(TASK TO CARRY OUT): Search the records for the string "placement" and report how many lines contain it, with nothing else.
**** GIVEN DATA ****
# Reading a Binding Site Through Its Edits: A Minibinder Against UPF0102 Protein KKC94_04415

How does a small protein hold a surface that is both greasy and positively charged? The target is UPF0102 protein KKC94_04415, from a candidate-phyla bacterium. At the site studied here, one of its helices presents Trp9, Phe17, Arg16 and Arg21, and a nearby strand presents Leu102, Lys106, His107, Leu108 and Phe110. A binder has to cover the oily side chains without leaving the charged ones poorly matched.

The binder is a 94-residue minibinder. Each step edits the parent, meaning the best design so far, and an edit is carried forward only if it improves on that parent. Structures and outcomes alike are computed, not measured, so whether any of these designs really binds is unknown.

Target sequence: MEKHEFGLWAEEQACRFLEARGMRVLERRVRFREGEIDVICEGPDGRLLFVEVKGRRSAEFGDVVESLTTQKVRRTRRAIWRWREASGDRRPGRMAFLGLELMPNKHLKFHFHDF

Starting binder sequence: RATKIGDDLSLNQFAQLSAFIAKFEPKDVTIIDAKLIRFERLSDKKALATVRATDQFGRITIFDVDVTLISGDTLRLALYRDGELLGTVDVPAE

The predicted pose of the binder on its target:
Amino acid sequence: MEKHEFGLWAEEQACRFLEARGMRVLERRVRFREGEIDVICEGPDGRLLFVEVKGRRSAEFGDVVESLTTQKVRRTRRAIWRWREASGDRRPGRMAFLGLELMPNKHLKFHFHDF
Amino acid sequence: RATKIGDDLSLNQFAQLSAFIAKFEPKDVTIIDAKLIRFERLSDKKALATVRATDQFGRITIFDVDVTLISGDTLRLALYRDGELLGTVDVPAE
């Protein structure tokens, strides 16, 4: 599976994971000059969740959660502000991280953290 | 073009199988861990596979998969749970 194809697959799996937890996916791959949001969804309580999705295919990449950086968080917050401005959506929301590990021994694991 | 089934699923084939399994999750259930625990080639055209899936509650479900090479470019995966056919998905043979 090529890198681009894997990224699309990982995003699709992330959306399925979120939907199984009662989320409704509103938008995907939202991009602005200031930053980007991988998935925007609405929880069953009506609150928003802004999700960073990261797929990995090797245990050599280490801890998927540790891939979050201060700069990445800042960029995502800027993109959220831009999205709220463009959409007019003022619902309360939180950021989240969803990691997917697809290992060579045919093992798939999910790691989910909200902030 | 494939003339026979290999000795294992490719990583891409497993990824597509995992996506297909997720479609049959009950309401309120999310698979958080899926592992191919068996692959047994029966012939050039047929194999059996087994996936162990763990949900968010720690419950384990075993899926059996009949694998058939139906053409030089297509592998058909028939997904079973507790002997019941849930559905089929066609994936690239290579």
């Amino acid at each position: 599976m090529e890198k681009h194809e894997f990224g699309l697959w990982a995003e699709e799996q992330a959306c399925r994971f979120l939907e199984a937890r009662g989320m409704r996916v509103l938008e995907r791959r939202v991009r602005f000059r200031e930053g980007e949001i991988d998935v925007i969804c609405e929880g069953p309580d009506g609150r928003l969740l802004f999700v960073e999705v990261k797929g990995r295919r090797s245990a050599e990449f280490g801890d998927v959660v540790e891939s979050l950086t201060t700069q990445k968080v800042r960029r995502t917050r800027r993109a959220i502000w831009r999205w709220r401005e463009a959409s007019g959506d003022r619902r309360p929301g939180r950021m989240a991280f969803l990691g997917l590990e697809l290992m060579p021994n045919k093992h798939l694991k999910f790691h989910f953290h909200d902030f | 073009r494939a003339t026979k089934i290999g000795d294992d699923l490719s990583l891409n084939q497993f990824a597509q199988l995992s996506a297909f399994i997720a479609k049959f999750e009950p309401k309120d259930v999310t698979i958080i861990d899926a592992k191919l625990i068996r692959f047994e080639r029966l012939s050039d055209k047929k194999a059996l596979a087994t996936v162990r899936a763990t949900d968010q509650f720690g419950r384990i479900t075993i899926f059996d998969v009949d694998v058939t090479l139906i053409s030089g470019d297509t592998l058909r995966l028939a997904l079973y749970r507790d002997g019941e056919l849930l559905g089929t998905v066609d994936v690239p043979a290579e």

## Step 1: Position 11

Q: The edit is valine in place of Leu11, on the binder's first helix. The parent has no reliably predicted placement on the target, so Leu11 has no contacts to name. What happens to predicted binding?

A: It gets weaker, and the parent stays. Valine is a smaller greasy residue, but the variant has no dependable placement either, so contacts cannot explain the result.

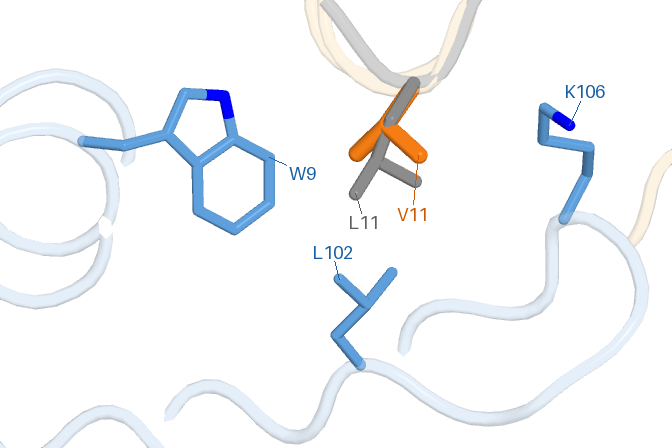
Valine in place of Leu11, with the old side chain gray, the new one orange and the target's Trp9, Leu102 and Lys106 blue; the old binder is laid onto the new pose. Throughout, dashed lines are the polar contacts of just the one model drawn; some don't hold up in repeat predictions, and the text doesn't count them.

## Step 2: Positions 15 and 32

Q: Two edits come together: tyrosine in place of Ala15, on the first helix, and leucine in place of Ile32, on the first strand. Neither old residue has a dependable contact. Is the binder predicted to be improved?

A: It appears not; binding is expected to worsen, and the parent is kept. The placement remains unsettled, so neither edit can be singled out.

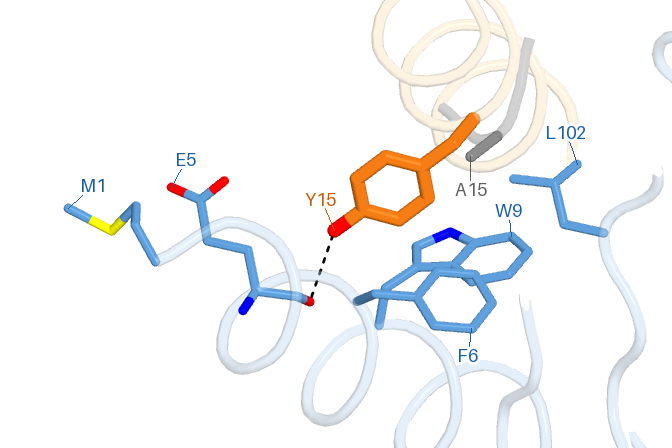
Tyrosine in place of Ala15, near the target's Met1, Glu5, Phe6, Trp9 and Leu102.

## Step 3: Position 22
****
(TASK RESULT): 3